A key path forward for modern AI is to commit to combinatorial generalization as a top priority, and we advocate for integrative approaches to realize this goal.

Neural networks that operate on graphs, and structure their computations accordingly, have been developed and explored extensively for more than a decade under the umbrella of “graph neural networks”.

They have a new graph networks framework, which generalizes and extends several lines of work in this area.

They define a class of functions for relational reasoning over graph-structured representations.

They are excited about the potential impacts that graph networks can have, they caution that
these models are only one step forward. Realizing the full potential of graph networks will likely be far more challenging than organizing their behavior under one framework, and indeed, there are a number of unanswered questions regarding the best ways to use graph networks.

Graphs are not able to express everything. Notions like recursion, control flow, and conditional iteration are not straightforward to represent with graphs, and, minimally, require additional assumptions.

Other structural forms will be needed like imitations of computer-based structures, including registers, memory I/O controllers, stacks, queues and others.

Recent advances in AI, propelled by deep learning, have been transformative across many important domains. Despite this, a vast gap between human and machine intelligence remains, especially with respect to efficient, generalizable learning. They argue for making combinatorial generalization a top priority for AI, and advocate for embracing integrative approaches which draw on ideas from human cognition, traditional computer science, standard engineering practice, and modern deep learning.

They explored flexible learning-based approaches which implement strong relational inductive biases to capitalize on explicitly structured representations and computations, and presented a framework called graph networks, which generalize and extend various recent approaches for neural networks applied to graphs. Graph networks are designed to promote building complex architectures using customizable graph-to-graph building blocks, and their relational inductive biases promote combinatorial generalization and improved sample efficiency over other standard machine learning building blocks.

Despite their benefits and potential, however, learnable models which operate on graphs are only a stepping stone on the path toward human-like intelligence. They are optimistic about a number of other relevant, and perhaps underappreciated, research directions, including marrying learning-based approaches with programs, developing model-based approaches with an emphasis on abstraction investing more heavily in meta-learning, and exploring multi-agent learning and interaction as a key catalyst for advanced intelligence. These directions each involve rich notions of entities, relations, and combinatorial generalization, and can potentially benefit, and benefit from, greater interaction with approaches for learning relational reasoning over explicitly structured representations.

Arxiv – Relational inductive biases, deep learning, and graph networks

Artificial intelligence (AI) has undergone a renaissance recently, making major progress in key domains such as vision, language, control, and decision-making.
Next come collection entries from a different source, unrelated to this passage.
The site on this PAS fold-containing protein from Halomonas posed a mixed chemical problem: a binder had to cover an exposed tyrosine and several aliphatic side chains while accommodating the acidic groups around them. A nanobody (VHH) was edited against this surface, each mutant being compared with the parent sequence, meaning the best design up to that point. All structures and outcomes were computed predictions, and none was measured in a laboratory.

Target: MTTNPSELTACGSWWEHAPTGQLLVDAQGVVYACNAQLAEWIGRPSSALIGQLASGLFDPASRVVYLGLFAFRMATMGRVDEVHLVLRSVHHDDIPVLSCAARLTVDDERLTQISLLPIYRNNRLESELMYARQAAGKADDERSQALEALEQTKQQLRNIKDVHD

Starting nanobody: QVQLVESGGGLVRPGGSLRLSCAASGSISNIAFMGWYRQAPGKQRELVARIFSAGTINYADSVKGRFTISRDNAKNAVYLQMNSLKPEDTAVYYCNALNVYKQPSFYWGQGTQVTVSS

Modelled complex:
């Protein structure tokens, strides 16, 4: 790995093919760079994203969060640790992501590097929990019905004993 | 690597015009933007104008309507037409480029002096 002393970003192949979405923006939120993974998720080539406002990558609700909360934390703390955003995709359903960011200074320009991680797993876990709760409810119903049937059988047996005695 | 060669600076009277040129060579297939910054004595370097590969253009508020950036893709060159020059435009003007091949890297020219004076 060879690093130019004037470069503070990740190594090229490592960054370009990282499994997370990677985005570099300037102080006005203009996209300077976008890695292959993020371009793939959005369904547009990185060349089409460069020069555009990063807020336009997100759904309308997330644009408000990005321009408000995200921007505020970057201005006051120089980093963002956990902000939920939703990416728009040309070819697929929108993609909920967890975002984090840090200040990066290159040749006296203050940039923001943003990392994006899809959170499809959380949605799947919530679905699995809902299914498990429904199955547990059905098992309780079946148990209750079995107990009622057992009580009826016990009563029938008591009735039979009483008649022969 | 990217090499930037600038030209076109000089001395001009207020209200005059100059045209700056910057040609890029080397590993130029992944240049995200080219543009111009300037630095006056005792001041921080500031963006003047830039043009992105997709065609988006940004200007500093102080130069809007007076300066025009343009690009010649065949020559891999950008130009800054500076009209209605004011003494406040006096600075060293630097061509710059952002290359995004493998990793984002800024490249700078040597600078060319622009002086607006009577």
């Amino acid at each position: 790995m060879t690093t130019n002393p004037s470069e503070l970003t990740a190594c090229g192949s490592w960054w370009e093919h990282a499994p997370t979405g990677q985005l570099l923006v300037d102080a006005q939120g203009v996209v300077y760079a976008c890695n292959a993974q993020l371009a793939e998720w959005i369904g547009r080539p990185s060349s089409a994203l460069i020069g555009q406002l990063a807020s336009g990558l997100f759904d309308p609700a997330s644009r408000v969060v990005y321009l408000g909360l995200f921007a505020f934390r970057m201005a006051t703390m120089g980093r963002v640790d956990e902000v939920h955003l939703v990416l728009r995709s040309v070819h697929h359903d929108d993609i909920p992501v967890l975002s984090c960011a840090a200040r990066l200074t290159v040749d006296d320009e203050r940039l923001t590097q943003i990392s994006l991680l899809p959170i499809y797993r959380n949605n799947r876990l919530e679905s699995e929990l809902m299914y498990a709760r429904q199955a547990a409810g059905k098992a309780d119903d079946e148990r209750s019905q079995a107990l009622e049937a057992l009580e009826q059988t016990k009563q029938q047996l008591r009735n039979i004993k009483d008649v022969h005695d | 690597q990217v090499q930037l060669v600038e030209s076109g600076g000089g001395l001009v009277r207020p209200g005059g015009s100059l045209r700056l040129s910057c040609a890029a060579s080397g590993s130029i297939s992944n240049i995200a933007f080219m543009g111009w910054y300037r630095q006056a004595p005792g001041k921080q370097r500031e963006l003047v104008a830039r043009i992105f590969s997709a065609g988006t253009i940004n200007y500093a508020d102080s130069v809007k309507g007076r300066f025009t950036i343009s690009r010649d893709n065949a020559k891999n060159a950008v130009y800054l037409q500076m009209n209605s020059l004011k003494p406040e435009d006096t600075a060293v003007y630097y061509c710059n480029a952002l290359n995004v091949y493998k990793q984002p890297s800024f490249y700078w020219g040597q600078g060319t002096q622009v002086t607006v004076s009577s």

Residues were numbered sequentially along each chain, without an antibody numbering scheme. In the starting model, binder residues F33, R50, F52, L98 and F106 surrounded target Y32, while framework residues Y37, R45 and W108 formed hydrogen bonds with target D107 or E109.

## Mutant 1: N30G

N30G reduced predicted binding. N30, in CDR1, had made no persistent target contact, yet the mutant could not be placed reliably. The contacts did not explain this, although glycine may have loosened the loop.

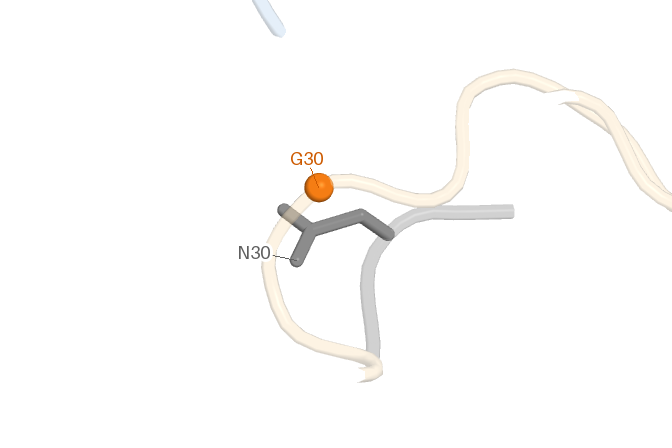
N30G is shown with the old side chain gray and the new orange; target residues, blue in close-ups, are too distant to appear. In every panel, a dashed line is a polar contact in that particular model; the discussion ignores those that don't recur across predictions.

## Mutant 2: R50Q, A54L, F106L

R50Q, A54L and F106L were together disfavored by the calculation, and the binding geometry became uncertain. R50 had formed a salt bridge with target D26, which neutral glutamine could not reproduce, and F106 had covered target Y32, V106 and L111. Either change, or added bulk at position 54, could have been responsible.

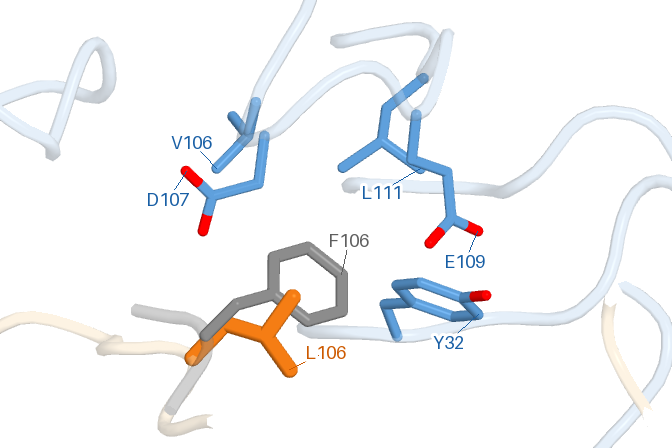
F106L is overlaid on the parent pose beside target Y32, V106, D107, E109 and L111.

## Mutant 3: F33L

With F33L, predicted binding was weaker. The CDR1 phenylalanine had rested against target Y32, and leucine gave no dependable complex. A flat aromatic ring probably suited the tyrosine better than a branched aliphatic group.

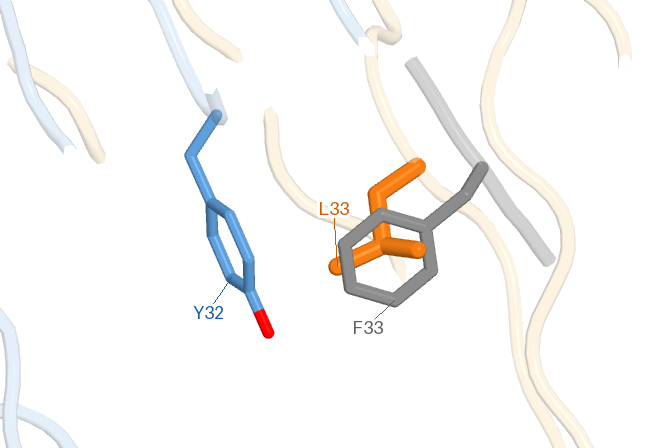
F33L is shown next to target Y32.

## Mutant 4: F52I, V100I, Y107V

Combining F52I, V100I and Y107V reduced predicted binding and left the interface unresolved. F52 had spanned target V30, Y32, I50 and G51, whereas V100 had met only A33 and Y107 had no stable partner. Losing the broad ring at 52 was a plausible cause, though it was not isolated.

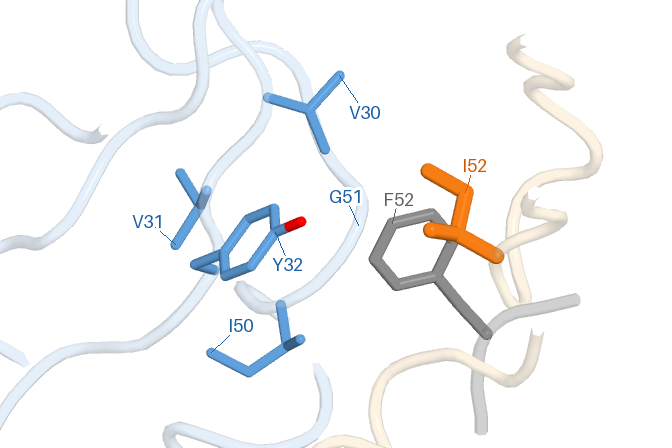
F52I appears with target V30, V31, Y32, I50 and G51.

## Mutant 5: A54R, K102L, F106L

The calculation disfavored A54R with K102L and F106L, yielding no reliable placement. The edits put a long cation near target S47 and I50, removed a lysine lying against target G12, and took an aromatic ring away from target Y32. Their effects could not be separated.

This has been due, in part, to cheap data and cheap compute resources, which have fit the natural strengths of deep learning. However, many defining characteristics of human intelligence, which developed under much different pressures, remain out of reach for current approaches. In particular, generalizing beyond one’s experiences–a hallmark of human intelligence from infancy–remains a formidable challenge for modern AI.

The following is part position paper, part review, and part unification. We argue that combinatorial generalization must be a top priority for AI to achieve human-like abilities, and that structured representations and computations are key to realizing this objective. Just as biology uses nature and nurture cooperatively, we reject the false choice between “hand-engineering” and “end-to-end” learning, and instead advocate for an approach which benefits from their complementary strengths. We explore how using relational inductive biases within deep learning architectures can facilitate learning about entities, relations, and rules for composing them. We present a new building block for the AI toolkit with a strong relational inductive bias–the graph network–which generalizes and extends various approaches for neural networks that operate on graphs, and provides a straightforward interface for manipulating structured knowledge and producing structured behaviors. We discuss how graph networks can support relational reasoning and combinatorial generalization, laying the foundation for more sophisticated, interpretable, and flexible patterns of reasoning. As a companion to this paper, we have released an open-source software library for building graph networks, with demonstrations of how to use them in practice.